The major role AI plays in the context of education, entertainment, and other related fields is quite easy to identify. AI and machine learning applications are transforming work and education in a number of ways: from remote schooling databases to hybrid work platforms, from entirely online higher education programs to language-learning apps. Consider also sport and exercise technology like the Tonal home gym (with AI-powered adaptive workouts and digital weight), whole-body gaming devices (equipped with sophisticated computer vision software) like Kinect, or the cultural and recreational experiences available in virtual reality.
A further interesting case is represented by AI-relying accessibility features on personal devices, such as speech-to-text, text-to-speech, color-blind display mode, handwriting recognition, variable haptic feedback, enlarged fonts, etc. I include these features under this capability not with the intent of suggesting that what now counts as “doing things in a truly human way” is defined by AI and can only be accomplished through AI or with the help of AI. The availability of AI-powered tools does not by itself have the capacity to make us more or less human. Every human is “truly” human, whether or not it uses AI-powered tools. What I do want to claim, instead, is that the fact that AI-powered accessibility features exist puts people in a position to choose for themselves what “doing things in a truly human way” means to them, being less limited by certain practical constraints connected with their physical or mental abilities, preferences, and inclinations. A world in which people are given the opportunity to explore and choose among many different versions of “doing things in a truly human way” is a world in which the fourth capability is more likely to be realized.
Affiliation
A. Being able to live with and toward others, to recognize and show concern for other human beings, to engage in various forms of social interaction; to be able to imagine the situation of another. (Protecting this capability means protecting institutions that constitute and nourish such forms of affiliation, and also protecting the freedom of assembly and political speech.)
B. Having the social bases of self-respect and nonhumiliation; being able to be treated as a dignified being whose worth is equal to that of others. This entails provisions of nondiscrimination on the basis of race, sex, sexual orientation, ethnicity, caste, religion, national origin.

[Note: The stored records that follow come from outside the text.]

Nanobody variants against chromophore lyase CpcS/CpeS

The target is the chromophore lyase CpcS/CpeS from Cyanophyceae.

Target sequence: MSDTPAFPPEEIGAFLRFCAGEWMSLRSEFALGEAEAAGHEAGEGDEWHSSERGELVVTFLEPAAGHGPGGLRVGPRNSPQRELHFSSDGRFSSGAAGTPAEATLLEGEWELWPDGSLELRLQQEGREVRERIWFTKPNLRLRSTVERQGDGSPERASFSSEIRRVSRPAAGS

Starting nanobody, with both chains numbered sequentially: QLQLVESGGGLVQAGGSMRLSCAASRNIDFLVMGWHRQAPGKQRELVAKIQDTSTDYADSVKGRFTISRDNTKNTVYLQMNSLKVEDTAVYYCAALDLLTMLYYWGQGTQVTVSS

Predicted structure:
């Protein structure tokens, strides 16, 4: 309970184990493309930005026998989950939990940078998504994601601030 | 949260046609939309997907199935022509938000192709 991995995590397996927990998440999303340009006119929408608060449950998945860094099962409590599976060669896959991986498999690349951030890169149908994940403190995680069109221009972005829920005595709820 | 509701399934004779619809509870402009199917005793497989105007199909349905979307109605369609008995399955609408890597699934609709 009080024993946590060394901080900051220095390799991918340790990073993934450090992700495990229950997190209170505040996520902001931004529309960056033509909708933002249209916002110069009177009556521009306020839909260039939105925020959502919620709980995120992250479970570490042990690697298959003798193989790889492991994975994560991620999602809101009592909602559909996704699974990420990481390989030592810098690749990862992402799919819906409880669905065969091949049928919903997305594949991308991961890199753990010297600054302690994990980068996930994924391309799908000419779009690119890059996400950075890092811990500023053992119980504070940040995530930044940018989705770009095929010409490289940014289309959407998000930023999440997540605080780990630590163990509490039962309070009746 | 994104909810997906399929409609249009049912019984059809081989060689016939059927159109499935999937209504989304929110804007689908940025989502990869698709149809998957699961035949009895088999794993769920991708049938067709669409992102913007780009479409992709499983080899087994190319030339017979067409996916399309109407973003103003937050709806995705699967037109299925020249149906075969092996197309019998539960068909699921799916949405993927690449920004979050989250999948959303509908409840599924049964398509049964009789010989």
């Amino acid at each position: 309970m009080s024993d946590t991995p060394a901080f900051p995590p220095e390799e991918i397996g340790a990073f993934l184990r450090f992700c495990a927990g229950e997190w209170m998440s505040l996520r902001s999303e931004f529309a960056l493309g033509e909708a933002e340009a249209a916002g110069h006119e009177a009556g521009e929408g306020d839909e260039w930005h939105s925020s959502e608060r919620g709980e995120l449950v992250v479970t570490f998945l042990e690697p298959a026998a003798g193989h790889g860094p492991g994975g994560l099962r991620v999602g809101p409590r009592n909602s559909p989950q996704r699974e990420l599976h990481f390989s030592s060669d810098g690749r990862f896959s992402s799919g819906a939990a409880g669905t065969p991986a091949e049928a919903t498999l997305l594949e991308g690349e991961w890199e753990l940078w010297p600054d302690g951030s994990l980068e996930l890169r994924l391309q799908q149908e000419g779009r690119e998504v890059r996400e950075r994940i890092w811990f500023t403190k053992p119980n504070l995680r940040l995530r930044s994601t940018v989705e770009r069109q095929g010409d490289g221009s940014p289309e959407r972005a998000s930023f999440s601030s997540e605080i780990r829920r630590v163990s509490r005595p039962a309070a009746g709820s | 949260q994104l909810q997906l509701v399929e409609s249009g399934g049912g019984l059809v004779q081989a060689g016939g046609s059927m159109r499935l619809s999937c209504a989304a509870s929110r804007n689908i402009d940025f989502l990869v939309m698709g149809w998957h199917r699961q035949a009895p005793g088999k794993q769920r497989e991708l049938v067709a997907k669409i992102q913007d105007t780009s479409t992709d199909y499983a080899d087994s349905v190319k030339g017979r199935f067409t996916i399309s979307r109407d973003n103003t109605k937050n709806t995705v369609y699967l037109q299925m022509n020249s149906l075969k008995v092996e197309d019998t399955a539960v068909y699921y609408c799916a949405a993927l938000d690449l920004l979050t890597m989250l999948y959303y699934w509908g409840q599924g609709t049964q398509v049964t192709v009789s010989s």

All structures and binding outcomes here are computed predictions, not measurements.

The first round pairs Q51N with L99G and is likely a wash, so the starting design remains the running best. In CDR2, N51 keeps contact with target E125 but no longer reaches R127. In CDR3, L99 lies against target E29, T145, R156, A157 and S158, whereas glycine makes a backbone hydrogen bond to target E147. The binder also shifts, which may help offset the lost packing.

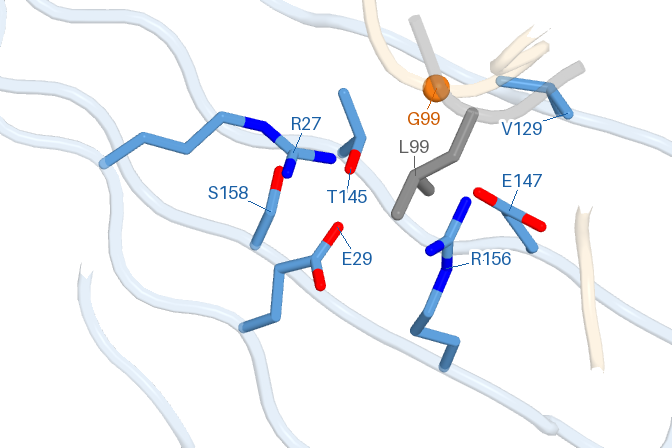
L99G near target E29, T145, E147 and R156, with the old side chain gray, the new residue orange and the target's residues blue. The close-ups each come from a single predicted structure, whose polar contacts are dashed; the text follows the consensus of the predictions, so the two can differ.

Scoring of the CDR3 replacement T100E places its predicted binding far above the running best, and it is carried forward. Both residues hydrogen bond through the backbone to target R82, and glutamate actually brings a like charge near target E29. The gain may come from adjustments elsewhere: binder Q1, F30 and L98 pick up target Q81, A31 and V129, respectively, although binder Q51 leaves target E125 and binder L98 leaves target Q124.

In this domain, one immediately thinks about social media (one of the first “mass” applications of AI technology) and the role they have been playing for the past two decades or so. The very notion of affiliation, the processes through which people form and cultivate relationships, and the conceptual frameworks that allow people to understand such relationships, have been shaped by AI. Preferences, expectations, conceptions of what we need and what we deserve from a friend, a partner, a colleague, an employer, an employee—in fewer words, our social goals and social norms—have all been re-defined by AI applications. Even more so since the coronavirus pandemic started, access to products like social networks, dating apps, or videocall platforms is among the conditions of possession and realization of the Affiliation capability. Machine learning algorithms able to extract patterns from social media use and issue recommendations of websites, events, etc. are also changing the way we construct and connect the various aspects of our identities, how we engage in politics, how we develop empathy, and how we maintain emotional connections to others. AI-powered tools make it easy to share, and the more aspects of life are shared, the more one will find others responding to and engaging with them. Of course, with AI redefining the meaning of notions like “socialization”, “relationship”, or “shared experience” come an entirely redefined set of threats to our social well-being. For instance, many people who regularly use dating apps experience emotional burnout-like symptoms due to the potentially infinite number of “matches”, the repetitiveness of how these connections evolve, especially in the early stages, and the pressure to keep up with all of them in a constant state of anticipation.Footnote 4
Other Species. Being able to live with concern for and in relation to animals, plants, and the world of nature.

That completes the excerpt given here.